[Records from a dataset]
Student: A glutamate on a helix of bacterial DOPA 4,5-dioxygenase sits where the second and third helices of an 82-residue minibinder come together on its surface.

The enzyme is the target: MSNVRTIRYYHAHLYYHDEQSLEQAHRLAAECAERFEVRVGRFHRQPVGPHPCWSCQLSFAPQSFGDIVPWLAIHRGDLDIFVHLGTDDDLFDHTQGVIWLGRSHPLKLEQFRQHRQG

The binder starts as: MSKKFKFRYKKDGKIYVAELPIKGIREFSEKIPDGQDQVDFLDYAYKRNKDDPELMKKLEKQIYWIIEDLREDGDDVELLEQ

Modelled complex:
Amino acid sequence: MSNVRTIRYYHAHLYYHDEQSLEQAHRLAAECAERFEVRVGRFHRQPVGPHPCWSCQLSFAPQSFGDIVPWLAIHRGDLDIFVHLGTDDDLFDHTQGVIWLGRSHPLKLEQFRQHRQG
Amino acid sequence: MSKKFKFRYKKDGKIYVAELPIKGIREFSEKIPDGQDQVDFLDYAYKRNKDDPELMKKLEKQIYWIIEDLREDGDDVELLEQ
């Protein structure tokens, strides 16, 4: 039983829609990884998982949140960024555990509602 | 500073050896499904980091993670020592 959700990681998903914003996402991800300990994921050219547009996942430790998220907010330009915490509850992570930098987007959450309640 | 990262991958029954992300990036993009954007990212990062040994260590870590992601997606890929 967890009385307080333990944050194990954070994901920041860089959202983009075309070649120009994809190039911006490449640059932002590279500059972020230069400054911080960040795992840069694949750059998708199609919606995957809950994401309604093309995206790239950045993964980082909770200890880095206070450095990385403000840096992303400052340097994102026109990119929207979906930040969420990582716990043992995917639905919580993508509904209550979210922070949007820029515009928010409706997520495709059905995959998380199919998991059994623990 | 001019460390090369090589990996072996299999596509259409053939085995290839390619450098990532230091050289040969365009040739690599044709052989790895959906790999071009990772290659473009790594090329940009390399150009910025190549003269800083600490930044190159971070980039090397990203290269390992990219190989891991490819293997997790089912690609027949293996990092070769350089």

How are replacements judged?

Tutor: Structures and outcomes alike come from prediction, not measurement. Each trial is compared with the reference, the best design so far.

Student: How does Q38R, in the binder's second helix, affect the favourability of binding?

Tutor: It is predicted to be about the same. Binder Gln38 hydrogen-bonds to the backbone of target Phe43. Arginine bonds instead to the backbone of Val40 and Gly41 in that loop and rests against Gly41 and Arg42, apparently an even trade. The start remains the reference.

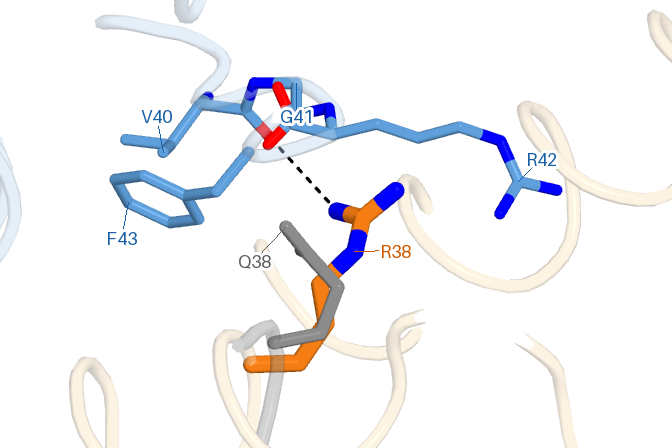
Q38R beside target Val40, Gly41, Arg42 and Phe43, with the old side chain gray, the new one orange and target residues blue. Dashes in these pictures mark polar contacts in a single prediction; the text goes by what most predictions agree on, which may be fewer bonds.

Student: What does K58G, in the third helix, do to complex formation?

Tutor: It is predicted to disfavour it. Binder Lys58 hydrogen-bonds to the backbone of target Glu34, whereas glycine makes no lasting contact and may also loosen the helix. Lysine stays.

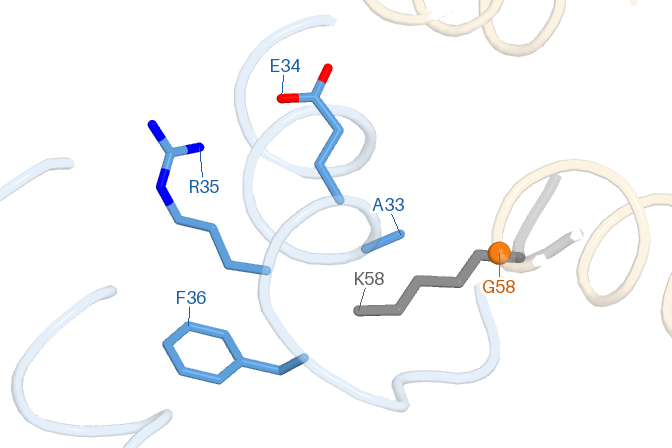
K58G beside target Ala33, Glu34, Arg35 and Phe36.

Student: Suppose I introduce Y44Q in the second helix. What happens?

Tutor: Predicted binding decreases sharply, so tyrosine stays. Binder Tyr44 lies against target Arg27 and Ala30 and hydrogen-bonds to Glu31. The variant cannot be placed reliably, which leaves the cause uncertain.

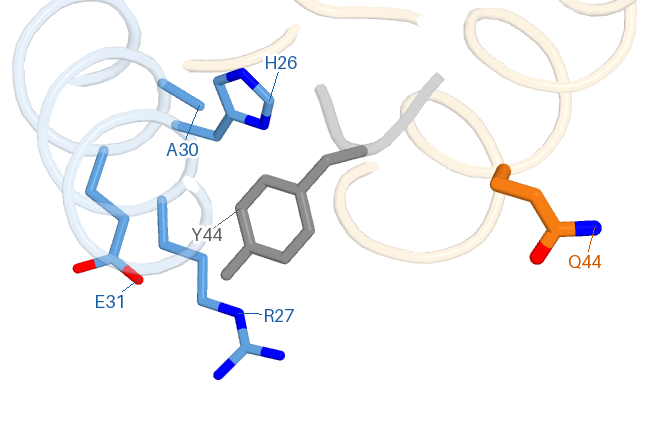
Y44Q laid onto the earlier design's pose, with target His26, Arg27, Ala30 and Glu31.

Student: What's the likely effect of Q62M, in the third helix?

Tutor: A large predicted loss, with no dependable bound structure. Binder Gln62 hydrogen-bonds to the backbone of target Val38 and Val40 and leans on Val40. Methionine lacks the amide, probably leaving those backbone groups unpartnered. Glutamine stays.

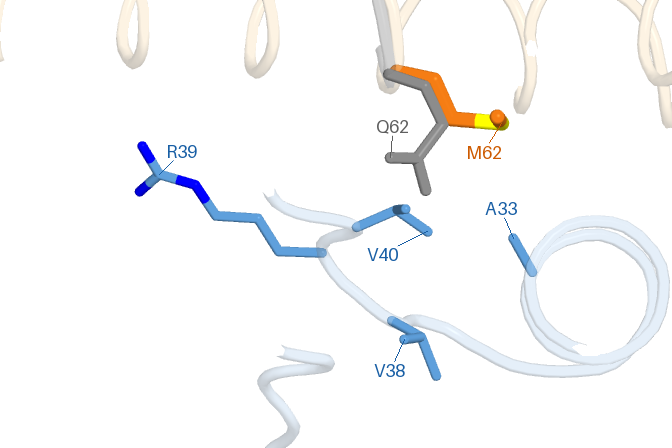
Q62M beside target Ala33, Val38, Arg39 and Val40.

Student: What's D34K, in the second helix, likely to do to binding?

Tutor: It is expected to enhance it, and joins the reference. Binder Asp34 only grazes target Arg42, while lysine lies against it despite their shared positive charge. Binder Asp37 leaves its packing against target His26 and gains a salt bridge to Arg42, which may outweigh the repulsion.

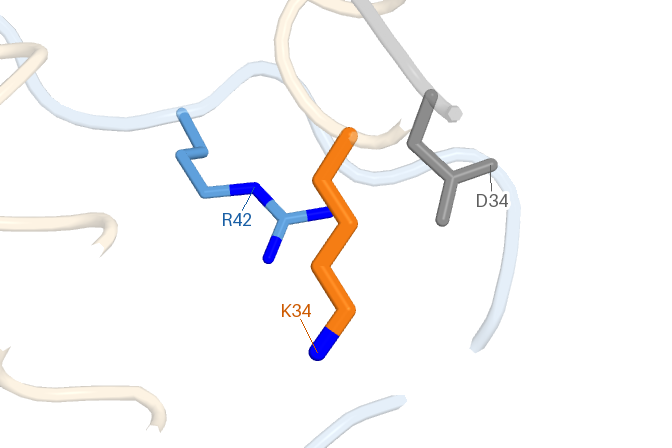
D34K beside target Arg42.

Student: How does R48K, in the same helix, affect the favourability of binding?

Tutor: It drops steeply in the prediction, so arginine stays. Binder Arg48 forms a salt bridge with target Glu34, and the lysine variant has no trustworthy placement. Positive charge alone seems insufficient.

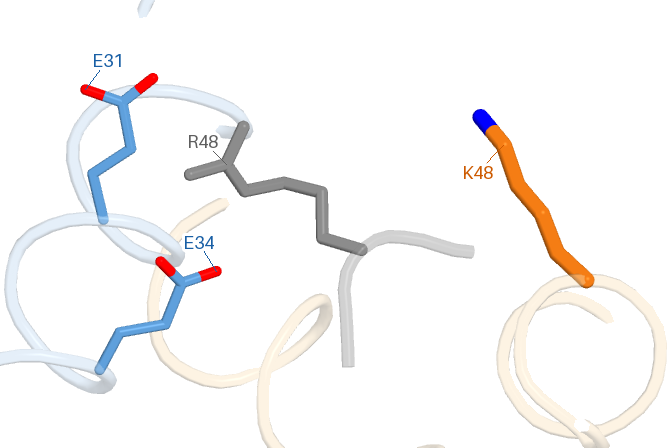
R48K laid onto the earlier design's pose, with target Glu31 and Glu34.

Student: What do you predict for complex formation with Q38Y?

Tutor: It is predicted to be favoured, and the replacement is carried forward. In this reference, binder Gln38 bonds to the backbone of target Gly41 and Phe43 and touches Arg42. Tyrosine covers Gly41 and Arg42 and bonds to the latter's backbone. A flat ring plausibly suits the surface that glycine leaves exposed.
--
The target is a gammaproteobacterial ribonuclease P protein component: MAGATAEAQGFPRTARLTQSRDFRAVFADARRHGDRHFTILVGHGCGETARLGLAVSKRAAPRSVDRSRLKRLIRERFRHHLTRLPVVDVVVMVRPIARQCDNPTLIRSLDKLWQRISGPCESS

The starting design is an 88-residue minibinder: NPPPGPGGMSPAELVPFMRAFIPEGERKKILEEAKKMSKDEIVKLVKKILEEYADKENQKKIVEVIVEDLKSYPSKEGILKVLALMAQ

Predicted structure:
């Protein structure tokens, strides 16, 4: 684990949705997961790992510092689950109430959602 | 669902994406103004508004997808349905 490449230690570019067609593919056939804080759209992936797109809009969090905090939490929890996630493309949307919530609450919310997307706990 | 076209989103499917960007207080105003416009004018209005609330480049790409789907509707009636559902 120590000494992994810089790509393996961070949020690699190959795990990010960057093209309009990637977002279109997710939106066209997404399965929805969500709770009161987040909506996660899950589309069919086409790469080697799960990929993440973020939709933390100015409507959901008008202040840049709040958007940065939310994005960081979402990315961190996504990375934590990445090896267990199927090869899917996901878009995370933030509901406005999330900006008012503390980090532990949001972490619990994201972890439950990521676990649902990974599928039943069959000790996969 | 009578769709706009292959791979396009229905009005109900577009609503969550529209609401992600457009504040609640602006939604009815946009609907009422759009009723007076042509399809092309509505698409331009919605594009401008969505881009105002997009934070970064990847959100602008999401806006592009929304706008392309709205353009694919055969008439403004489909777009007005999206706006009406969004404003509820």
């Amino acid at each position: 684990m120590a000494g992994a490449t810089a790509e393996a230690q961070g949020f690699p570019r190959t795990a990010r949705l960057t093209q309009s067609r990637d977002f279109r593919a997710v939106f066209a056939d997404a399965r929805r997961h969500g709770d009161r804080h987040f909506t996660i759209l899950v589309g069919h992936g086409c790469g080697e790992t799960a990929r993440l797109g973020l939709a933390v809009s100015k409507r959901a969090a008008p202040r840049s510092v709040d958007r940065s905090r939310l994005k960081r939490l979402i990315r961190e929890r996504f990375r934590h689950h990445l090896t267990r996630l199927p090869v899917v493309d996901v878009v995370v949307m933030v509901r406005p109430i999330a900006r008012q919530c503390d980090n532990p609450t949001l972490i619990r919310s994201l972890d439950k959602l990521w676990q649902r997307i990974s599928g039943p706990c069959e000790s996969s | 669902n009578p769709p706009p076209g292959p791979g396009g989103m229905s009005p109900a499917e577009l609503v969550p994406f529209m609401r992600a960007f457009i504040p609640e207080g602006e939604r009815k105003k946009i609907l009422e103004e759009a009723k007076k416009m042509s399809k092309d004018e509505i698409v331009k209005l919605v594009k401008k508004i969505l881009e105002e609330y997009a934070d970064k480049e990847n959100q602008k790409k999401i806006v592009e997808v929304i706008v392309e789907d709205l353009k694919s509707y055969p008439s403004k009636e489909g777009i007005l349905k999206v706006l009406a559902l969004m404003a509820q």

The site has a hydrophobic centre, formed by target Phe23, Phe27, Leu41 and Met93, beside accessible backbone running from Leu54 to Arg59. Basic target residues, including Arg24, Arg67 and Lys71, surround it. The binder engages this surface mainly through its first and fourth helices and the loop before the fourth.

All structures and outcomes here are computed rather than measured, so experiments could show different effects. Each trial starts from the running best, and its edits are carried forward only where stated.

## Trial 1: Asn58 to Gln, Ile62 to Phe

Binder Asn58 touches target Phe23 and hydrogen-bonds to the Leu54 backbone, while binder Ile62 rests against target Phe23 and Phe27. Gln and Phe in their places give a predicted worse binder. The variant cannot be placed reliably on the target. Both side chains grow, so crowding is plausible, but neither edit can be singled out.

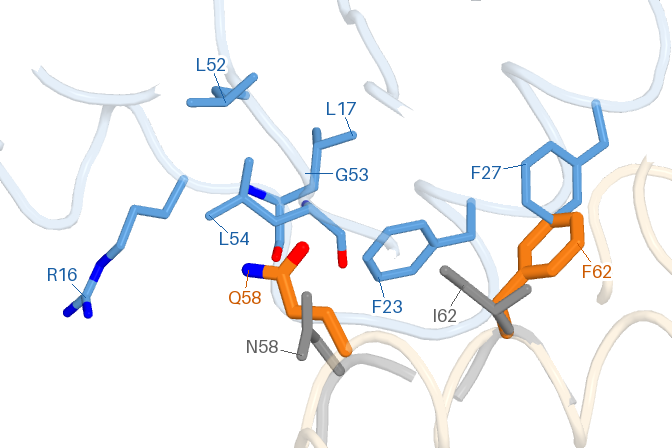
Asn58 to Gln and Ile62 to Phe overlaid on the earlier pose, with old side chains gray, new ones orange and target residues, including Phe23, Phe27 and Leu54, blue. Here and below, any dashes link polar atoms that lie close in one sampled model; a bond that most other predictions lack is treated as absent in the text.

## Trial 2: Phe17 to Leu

What to do: Your answer should consist of each line of the data above in which the word "Student" occurs.

Solved problem:
Student: A glutamate on a helix of bacterial DOPA 4,5-dioxygenase sits where the second and third helices of an 82-residue minibinder come together on its surface.
Student: How does Q38R, in the binder's second helix, affect the favourability of binding?
Student: What does K58G, in the third helix, do to complex formation?
Student: Suppose I introduce Y44Q in the second helix. What happens?
Student: What's the likely effect of Q62M, in the third helix?
Student: What's D34K, in the second helix, likely to do to binding?
Student: How does R48K, in the same helix, affect the favourability of binding?
Student: What do you predict for complex formation with Q38Y?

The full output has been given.